Records from a dataset:
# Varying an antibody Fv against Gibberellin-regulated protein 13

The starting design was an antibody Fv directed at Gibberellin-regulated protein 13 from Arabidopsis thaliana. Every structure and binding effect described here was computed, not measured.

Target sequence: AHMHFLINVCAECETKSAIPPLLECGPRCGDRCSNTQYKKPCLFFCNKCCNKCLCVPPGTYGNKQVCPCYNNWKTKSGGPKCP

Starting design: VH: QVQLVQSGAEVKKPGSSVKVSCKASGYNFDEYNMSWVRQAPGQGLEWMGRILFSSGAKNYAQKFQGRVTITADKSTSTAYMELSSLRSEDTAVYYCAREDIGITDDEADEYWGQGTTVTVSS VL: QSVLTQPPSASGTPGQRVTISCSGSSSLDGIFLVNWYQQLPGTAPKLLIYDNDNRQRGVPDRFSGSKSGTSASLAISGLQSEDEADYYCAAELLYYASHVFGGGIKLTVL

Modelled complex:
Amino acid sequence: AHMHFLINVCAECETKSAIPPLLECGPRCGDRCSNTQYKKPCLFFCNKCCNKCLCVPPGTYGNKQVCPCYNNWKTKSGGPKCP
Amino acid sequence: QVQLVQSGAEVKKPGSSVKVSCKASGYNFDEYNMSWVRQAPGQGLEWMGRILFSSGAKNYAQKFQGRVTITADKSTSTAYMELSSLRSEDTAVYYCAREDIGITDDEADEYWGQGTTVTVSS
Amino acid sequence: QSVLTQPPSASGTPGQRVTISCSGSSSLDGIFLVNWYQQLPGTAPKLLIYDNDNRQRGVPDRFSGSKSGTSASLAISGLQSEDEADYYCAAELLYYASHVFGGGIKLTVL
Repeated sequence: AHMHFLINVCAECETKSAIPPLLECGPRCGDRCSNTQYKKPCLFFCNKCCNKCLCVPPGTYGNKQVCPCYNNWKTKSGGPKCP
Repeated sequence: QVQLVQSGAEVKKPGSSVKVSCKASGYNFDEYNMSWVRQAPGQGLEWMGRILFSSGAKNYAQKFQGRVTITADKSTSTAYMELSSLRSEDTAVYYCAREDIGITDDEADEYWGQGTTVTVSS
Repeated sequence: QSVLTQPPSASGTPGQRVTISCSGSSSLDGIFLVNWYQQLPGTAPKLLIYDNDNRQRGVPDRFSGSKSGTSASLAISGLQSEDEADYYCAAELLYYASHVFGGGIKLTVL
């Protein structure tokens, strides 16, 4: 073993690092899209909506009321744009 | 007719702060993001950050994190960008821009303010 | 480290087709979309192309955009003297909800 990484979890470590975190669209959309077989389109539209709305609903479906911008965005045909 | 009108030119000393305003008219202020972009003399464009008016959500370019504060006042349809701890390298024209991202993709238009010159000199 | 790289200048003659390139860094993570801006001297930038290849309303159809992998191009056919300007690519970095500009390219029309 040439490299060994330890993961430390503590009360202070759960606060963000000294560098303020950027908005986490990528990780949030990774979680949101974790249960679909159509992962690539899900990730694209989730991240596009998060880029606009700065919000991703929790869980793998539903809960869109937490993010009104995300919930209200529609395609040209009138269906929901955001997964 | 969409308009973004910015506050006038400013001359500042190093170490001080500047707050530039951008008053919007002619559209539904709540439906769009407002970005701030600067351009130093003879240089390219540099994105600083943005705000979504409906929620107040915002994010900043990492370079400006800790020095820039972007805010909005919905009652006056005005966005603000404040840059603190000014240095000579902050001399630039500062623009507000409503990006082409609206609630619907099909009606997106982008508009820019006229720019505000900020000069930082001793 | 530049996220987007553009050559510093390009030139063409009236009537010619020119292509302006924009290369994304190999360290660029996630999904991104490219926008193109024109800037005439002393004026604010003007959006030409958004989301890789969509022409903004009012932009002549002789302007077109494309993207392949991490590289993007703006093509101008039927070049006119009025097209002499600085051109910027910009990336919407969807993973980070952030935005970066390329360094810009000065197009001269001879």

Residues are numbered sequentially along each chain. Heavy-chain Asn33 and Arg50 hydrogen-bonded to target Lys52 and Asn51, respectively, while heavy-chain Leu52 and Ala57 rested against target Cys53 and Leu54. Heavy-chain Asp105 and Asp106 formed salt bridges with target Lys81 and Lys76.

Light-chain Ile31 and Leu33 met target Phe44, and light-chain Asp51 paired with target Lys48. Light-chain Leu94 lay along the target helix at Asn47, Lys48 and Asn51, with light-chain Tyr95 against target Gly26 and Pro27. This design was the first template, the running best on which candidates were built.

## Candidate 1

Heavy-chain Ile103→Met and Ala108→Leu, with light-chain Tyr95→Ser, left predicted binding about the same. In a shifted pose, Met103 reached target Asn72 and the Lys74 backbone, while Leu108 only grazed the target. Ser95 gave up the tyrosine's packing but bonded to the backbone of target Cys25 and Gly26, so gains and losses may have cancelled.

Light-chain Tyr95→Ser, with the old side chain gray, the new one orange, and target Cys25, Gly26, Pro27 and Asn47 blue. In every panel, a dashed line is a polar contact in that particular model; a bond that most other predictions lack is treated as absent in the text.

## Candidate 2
--
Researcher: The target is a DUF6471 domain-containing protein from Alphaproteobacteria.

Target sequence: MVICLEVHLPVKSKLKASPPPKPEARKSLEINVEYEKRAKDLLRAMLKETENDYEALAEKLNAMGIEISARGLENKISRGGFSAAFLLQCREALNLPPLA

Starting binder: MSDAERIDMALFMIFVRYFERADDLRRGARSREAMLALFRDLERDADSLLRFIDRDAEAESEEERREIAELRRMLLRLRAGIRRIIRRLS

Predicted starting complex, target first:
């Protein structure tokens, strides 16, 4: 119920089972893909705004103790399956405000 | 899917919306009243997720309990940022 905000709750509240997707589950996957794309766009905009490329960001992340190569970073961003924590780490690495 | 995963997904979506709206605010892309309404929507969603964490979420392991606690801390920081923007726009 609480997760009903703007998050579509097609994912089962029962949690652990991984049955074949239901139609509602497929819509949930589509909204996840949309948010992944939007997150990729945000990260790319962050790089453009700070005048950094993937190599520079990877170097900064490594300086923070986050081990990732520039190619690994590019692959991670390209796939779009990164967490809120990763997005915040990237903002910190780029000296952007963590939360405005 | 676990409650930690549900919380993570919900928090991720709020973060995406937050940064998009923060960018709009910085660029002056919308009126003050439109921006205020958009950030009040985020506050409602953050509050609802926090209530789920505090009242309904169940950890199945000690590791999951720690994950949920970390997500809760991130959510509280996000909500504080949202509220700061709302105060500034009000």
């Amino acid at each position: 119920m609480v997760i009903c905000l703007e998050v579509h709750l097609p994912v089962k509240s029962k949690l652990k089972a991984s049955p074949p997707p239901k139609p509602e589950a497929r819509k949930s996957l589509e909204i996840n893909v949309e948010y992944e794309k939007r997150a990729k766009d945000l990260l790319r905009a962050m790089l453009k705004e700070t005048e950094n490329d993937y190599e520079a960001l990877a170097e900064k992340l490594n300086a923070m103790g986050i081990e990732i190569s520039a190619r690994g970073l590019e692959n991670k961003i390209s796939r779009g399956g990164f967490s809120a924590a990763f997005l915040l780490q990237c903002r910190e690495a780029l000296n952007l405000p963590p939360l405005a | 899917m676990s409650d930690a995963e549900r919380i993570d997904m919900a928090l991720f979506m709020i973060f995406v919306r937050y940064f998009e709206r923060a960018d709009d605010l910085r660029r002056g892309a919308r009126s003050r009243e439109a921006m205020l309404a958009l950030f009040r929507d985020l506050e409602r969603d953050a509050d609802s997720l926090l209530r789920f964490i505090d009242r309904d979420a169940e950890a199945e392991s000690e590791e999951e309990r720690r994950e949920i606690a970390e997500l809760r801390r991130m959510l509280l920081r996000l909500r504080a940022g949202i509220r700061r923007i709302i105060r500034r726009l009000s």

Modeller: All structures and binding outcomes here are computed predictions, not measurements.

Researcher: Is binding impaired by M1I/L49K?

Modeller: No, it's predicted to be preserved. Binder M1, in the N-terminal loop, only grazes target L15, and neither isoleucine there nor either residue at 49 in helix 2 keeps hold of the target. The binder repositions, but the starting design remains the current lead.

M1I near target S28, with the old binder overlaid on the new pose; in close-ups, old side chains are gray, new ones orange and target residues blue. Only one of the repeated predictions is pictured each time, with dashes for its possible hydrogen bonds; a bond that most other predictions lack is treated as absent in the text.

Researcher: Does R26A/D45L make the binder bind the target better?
* * *
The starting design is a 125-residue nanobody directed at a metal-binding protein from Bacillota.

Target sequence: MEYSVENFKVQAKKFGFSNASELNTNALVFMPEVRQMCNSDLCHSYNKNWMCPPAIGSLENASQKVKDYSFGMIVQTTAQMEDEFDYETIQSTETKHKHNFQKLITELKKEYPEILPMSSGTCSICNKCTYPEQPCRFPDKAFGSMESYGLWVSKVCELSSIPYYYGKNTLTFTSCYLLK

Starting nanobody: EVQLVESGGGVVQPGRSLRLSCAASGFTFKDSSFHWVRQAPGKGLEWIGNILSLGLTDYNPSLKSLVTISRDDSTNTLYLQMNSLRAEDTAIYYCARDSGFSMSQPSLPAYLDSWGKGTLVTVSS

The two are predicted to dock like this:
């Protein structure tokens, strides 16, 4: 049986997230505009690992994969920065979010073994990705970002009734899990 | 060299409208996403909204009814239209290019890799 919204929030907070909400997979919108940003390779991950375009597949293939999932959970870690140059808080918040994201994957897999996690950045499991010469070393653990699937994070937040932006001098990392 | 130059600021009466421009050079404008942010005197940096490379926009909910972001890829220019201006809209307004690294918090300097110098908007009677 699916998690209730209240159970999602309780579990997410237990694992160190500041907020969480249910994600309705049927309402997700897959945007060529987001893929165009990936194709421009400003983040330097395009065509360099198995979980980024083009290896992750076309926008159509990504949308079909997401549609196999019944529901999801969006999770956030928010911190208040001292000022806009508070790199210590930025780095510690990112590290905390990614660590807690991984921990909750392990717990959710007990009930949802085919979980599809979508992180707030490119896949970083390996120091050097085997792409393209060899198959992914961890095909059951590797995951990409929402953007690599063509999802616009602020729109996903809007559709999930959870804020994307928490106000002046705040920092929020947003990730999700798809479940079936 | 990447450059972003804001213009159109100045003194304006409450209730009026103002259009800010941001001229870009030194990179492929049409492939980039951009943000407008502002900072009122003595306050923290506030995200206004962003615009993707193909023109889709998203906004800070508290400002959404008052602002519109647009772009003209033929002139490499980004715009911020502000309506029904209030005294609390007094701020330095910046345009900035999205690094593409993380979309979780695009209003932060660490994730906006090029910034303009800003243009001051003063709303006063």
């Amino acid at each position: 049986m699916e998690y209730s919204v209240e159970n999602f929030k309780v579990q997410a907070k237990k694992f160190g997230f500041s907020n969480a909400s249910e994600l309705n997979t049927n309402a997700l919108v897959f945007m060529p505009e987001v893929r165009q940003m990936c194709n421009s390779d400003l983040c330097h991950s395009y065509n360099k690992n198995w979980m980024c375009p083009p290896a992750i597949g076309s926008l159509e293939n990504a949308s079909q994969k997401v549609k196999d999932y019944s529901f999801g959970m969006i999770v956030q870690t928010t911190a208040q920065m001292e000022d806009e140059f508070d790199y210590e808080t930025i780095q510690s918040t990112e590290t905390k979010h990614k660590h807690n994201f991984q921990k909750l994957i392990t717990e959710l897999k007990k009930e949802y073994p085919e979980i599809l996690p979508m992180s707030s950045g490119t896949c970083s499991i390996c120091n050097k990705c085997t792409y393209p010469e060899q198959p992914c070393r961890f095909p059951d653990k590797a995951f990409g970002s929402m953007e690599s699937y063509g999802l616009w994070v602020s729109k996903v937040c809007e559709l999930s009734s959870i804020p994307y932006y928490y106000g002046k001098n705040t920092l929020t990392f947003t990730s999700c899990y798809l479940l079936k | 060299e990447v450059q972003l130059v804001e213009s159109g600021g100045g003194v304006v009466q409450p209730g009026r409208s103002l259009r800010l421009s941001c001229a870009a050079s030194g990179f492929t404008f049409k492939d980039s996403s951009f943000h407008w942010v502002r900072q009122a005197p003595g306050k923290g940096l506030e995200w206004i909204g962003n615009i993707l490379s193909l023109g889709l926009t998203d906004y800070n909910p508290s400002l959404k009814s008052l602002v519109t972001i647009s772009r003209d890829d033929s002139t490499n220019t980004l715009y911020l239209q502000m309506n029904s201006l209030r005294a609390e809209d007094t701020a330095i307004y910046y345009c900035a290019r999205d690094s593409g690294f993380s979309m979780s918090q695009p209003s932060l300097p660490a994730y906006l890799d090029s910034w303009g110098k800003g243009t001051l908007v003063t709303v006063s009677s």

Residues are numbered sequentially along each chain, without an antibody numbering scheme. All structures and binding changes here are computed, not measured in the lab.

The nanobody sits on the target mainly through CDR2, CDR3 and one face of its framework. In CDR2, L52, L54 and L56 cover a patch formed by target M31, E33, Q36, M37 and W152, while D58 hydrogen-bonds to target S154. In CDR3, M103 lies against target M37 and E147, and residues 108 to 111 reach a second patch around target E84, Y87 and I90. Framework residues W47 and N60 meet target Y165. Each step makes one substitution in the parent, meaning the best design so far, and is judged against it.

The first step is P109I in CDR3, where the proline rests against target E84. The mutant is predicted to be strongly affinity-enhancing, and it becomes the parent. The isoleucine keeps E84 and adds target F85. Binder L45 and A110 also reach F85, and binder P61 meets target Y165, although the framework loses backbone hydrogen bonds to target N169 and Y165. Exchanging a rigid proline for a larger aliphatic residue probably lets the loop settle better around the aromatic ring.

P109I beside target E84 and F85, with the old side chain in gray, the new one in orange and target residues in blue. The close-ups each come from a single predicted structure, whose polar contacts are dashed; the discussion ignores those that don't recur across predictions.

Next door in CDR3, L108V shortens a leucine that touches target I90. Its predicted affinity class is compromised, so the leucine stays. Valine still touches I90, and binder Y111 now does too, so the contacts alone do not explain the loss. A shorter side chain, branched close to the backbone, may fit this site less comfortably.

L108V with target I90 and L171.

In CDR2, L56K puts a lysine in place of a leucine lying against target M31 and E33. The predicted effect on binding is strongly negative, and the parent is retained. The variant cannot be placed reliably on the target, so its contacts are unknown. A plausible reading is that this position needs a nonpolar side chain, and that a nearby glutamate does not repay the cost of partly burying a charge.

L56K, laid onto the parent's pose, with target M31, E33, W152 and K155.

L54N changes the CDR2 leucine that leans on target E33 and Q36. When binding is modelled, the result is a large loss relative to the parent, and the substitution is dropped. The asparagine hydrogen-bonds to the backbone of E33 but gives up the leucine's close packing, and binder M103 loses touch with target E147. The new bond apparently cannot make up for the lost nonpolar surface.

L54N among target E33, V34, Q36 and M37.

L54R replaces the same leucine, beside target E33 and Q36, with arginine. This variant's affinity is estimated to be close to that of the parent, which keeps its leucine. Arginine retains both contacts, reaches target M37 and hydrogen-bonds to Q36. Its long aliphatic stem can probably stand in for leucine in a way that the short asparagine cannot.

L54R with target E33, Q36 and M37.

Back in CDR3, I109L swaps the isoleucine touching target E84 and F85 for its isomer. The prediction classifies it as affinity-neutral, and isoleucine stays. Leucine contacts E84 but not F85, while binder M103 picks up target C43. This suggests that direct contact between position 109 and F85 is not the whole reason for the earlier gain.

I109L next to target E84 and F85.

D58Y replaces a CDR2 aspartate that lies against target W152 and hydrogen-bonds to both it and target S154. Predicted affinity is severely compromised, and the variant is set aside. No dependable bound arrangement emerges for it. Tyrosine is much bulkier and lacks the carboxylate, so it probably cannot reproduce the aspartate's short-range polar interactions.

## ASSIGNED TASK
Each line in the entries above, starting at the line with "L54R with target E33, Q36 and M37." and ending at the line with "I109L next to target E84 and F85.", is to be printed exactly, and only those lines.

## RESPONSE
L54R with target E33, Q36 and M37.

Back in CDR3, I109L swaps the isoleucine touching target E84 and F85 for its isomer. The prediction classifies it as affinity-neutral, and isoleucine stays. Leucine contacts E84 but not F85, while binder M103 picks up target C43. This suggests that direct contact between position 109 and F85 is not the whole reason for the earlier gain.

I109L next to target E84 and F85.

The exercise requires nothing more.